The Abbott government discontinued funding for the National Congress of Australia’s First Peoples. In part, this was because the Commission of Audit erroneously argued that it duplicates existing Indigenous representative advisory bodies.
But given Labor created the National Congress – which has 8,400 individual members and 180 organisational members – it seems likely an incoming Shorten government would again fund it, with Greens support.
There is consensus among all political parties on the need for constitutional recognition. However, the precise form this will take remains unclear. Only the Greens seem to take a strong position:
The Australian Constitution must recognise the prior and ongoing occupation and sovereignty of Aboriginal and Torres Strait Islander peoples and their right to land, water and resources.
This is a strong notion of recognition, which has links to the emerging native title reality. It is likely anathema to constitutional conservatives.
To have any livelihood prospects in the face of declining employment in places where there are already few jobs, forms of appropriate development will require property rights alongside native title rights. This possibility has been raised in a comprehensive review of the native title system sought by Labor in government.
The report’s recommendations have languished. Would a Shorten Labor government take them seriously?
What should be done?
In the next decade or so there will be growing diversity and difference both within the Indigenous population and between Indigenous and settler Australians.
A new policy framework that supports livelihood improvement and reduced dependence is urgently needed. This is preferable to a framework that promotes imagined statistical equality, like Closing the Gap.
The new framework needs at its core a refunded and revitalised institution of representation at national and regional levels. And it needs a new department dedicated to Indigenous Australians.
The principle of negotiation – not tokenistic consultation – must be embedded in the new approach. It should be inclusive of diverse Indigenous community perspectives and aspirations. International evidence indicates this is essential for success.
In any case, the state is failing to deliver. This is despite predictions that centralised state-managed service delivery would be more efficient and effective than community-controlled delivery.
Evidence of increased poverty, especially in remote communities, needs to be innovatively tackled to support localised community development and service delivery, and to stop the unwarranted closure of remote communities on Indigenous lands.

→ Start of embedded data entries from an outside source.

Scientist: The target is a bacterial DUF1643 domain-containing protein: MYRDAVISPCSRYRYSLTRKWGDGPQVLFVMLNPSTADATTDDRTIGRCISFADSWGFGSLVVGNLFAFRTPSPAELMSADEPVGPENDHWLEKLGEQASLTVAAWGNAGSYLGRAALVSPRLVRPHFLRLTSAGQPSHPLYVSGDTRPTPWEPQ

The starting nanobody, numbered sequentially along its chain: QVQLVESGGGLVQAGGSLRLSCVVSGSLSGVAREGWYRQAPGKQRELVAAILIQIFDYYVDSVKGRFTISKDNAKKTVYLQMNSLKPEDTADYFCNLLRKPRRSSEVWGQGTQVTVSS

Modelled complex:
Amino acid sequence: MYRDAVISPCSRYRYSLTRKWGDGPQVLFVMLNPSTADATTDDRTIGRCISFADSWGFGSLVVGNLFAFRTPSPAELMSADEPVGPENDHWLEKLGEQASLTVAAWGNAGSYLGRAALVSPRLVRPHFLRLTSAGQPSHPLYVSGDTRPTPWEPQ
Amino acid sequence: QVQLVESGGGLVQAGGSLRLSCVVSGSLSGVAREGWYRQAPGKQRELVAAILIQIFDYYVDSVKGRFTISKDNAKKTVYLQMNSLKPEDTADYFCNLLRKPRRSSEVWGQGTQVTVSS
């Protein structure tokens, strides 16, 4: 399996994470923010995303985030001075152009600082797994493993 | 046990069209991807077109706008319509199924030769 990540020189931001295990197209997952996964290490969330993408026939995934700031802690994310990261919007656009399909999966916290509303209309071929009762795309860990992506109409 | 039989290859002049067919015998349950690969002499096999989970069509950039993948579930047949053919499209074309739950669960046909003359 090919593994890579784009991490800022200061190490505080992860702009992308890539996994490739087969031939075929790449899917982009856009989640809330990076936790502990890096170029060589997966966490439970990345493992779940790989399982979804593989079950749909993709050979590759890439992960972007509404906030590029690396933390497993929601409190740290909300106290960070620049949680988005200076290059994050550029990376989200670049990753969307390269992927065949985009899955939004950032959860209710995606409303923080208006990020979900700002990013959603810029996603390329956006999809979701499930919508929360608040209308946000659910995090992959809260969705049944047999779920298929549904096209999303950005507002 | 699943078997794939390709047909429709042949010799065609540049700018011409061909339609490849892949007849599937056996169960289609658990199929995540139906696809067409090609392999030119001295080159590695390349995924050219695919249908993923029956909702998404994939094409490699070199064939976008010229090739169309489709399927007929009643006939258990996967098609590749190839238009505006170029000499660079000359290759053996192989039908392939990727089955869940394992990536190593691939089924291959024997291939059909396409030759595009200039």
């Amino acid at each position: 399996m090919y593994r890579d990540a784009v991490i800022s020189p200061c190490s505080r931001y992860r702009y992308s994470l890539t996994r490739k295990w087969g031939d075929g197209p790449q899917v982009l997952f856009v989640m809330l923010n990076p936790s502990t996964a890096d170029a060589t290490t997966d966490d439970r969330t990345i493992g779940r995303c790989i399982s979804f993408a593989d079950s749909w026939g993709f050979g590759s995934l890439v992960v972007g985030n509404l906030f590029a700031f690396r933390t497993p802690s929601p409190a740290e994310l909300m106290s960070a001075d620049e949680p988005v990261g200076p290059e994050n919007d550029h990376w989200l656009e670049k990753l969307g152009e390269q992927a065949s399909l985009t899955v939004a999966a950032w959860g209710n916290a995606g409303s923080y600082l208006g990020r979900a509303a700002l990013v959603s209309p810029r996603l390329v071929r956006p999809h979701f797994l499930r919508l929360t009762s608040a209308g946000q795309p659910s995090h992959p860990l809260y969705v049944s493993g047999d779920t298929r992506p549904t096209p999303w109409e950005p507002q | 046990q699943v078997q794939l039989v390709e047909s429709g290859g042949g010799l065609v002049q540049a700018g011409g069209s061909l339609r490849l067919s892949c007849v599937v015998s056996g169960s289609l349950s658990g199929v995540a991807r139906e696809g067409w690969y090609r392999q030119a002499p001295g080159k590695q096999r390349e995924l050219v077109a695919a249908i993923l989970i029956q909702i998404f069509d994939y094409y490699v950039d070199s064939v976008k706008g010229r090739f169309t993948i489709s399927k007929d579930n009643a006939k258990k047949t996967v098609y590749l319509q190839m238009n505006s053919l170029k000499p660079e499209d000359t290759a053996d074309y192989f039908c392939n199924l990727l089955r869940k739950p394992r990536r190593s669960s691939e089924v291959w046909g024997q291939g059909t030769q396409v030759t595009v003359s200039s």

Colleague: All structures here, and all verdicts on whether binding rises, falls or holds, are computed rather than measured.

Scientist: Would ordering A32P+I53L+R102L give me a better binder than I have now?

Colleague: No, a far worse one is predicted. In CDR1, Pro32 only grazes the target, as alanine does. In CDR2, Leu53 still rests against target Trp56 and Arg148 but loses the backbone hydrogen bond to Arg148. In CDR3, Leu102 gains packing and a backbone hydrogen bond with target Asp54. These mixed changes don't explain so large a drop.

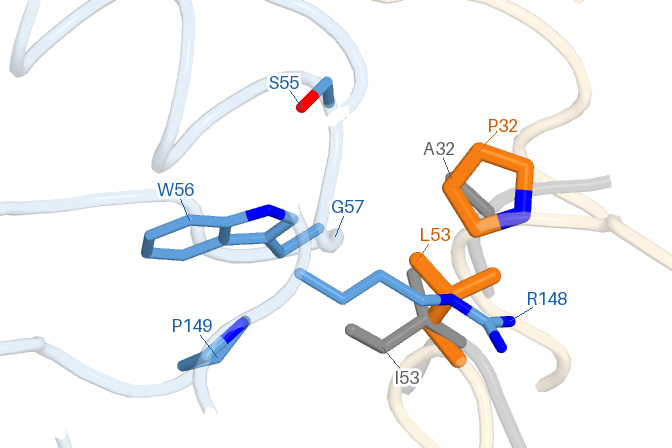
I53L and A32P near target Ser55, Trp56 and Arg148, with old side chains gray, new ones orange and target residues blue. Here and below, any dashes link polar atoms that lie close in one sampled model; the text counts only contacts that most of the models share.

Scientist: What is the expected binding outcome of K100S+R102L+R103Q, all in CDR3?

Significant financial resources that have been allocated to unproductive projects like income management need to be redirected to more productive development purposes.
And the billions of dollars held by Indigenous-specific institutions like the Aboriginal and Torres Strait Islander Land Account and the Aboriginals Benefit Account in the Northern Territory need to be actively deployed to address Aboriginal priorities rather than sit passively under government control.
The triple processes of reconciliation, recognition and treaty-making have become overpoliticised and bureaucratically stage-managed. Which party will support all three to open up future possibilities that accord with Indigenous aspirations?